Dengan adanya Perppu 2/2017, prosedur pembubaran ormas oleh pemerintah menjadi lebih singkat dan ringkas. Sebanyak 18 pasal yang mengatur soal proses pembubaran, dihapus. Kini, syarat administrasi bagi ormas yang melanggar peraturan hanya ada 3 tahap yaitu peringatan tertulis 1 kali, penghentian kegiatan ormas, dan pembubaran.

Setidaknya ada dua alasan yang dikemukakan pemerintah mengapa perlu dikeluarkan perppu ini. Pertama, dari sisi administrasi. UU Ormas yang berlaku saat ini tidak memadai untuk mengatur perkembangan ormas yang bertentangan dengan dasar negara. UU Ormas itu tidak mengatur mengenai pemberian izin dan pencabutan izin.

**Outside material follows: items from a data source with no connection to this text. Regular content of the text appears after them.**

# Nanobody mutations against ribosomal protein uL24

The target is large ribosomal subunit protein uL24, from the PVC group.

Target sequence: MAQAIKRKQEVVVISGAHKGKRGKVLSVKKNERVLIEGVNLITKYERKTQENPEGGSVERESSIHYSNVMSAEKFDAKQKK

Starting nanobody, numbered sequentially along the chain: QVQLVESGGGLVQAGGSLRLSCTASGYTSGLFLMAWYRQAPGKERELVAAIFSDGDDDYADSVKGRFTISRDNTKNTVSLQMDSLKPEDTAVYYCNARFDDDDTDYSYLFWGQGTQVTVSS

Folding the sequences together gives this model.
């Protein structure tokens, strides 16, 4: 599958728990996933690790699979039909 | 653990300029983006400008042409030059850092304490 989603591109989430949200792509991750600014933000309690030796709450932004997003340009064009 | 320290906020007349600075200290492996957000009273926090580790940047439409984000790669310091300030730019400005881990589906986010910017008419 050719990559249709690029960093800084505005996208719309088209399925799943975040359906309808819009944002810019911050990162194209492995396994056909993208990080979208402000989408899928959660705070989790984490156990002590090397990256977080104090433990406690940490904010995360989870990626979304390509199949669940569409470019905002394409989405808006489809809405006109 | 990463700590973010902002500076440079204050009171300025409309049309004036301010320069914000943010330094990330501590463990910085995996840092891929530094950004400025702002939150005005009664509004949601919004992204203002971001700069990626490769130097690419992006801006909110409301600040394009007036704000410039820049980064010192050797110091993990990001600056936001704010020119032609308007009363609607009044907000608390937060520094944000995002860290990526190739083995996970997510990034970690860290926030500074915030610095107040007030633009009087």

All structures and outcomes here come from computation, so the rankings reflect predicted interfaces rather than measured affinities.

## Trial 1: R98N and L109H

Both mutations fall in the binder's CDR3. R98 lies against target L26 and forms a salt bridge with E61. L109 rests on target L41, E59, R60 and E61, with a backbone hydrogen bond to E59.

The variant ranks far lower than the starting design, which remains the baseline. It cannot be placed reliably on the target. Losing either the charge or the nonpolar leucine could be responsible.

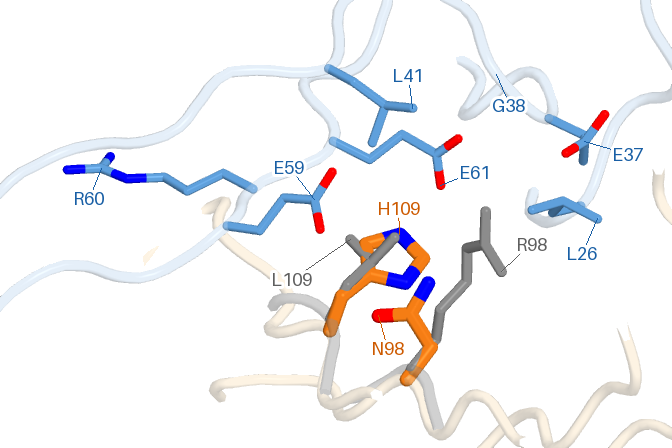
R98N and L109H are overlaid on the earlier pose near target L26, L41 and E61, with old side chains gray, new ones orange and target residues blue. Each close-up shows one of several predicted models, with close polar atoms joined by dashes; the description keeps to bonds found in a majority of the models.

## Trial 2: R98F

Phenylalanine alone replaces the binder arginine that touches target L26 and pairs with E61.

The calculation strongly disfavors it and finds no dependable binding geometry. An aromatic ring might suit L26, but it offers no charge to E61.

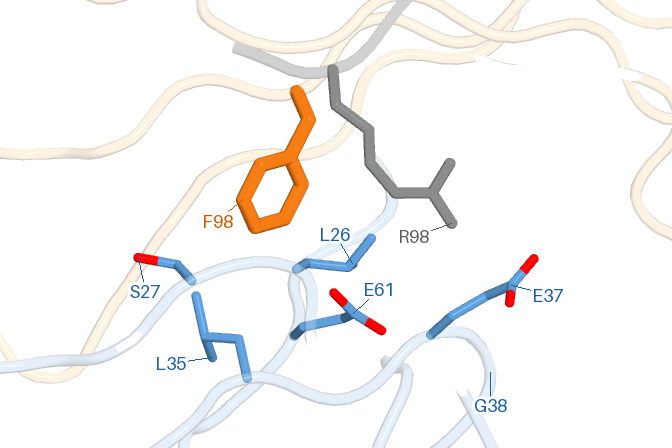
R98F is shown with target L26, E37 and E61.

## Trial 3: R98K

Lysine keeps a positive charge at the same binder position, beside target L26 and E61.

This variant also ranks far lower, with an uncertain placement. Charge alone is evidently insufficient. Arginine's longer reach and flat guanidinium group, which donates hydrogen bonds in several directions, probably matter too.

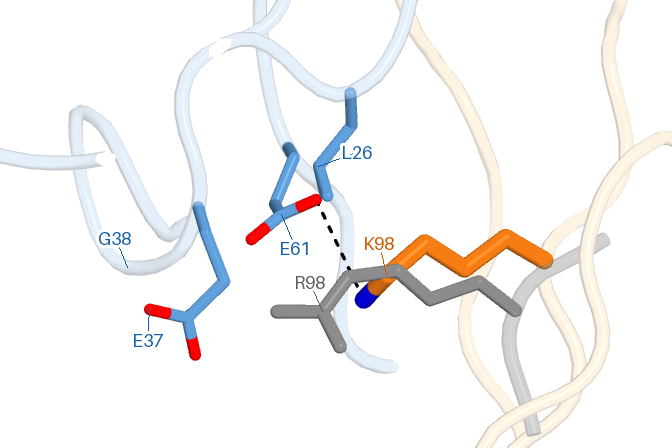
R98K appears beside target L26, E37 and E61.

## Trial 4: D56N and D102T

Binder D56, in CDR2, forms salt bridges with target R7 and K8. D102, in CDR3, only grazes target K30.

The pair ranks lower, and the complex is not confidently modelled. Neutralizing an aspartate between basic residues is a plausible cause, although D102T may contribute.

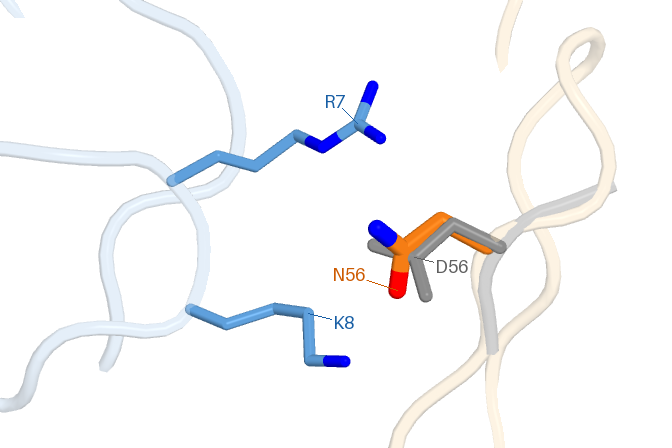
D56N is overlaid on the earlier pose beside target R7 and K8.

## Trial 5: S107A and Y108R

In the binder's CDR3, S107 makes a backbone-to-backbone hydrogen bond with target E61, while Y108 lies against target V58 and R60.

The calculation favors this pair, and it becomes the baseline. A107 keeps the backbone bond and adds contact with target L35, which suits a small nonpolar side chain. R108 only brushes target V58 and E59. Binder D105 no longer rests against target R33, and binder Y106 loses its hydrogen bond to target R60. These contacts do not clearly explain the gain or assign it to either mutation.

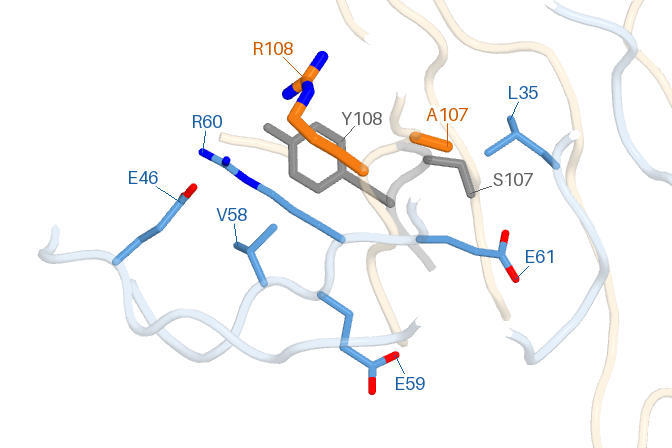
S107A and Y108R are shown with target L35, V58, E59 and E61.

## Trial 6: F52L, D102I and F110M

Kedua, UU Ormas itu kurang memadai dalam memberikan definisi mengenai ajaran dan tindakan yang bertentangan dengan Pancasila. Dalam UU Ormas itu, dituliskan bahwa ormas yang dibubarkan adalah ormas yang bertentangan dengan Pancasila, yakni ormas yang memiliki ideologi ateisme, komunisme, dan marxisme-leninisme. UU tersebut tidak menyebutkan tentang sanksi terhadap ajaran lain yang memiliki ideologi yang bertentangan dengan Pancasila dan berkeinginan menggantikan dasar negara.

Pemerintah menilai Undang-Undang Nomor 17 Tahun 2013 tidak lagi memadai sebagai sarana untuk mencegah ideologi yang bertentangan dengan Pancasila dan Undang-Undang Dasar 1945. Aturan ormas yang sudah ada lemah dari segi substansi yang terkait dengan norma, larangan dan sanksi, serta prosedur hukum. Undang-Undang Nomor 17 Tahun 2013 itu tidak mewadahi asas hukum administrasi contrario actus. Yaitu asas bahwa lembaga yang mengeluarkan izin atau mengesahkan adalah lembaga yang seharusnya mempunyai wewenang mencabut atau membatalkan ormas itu.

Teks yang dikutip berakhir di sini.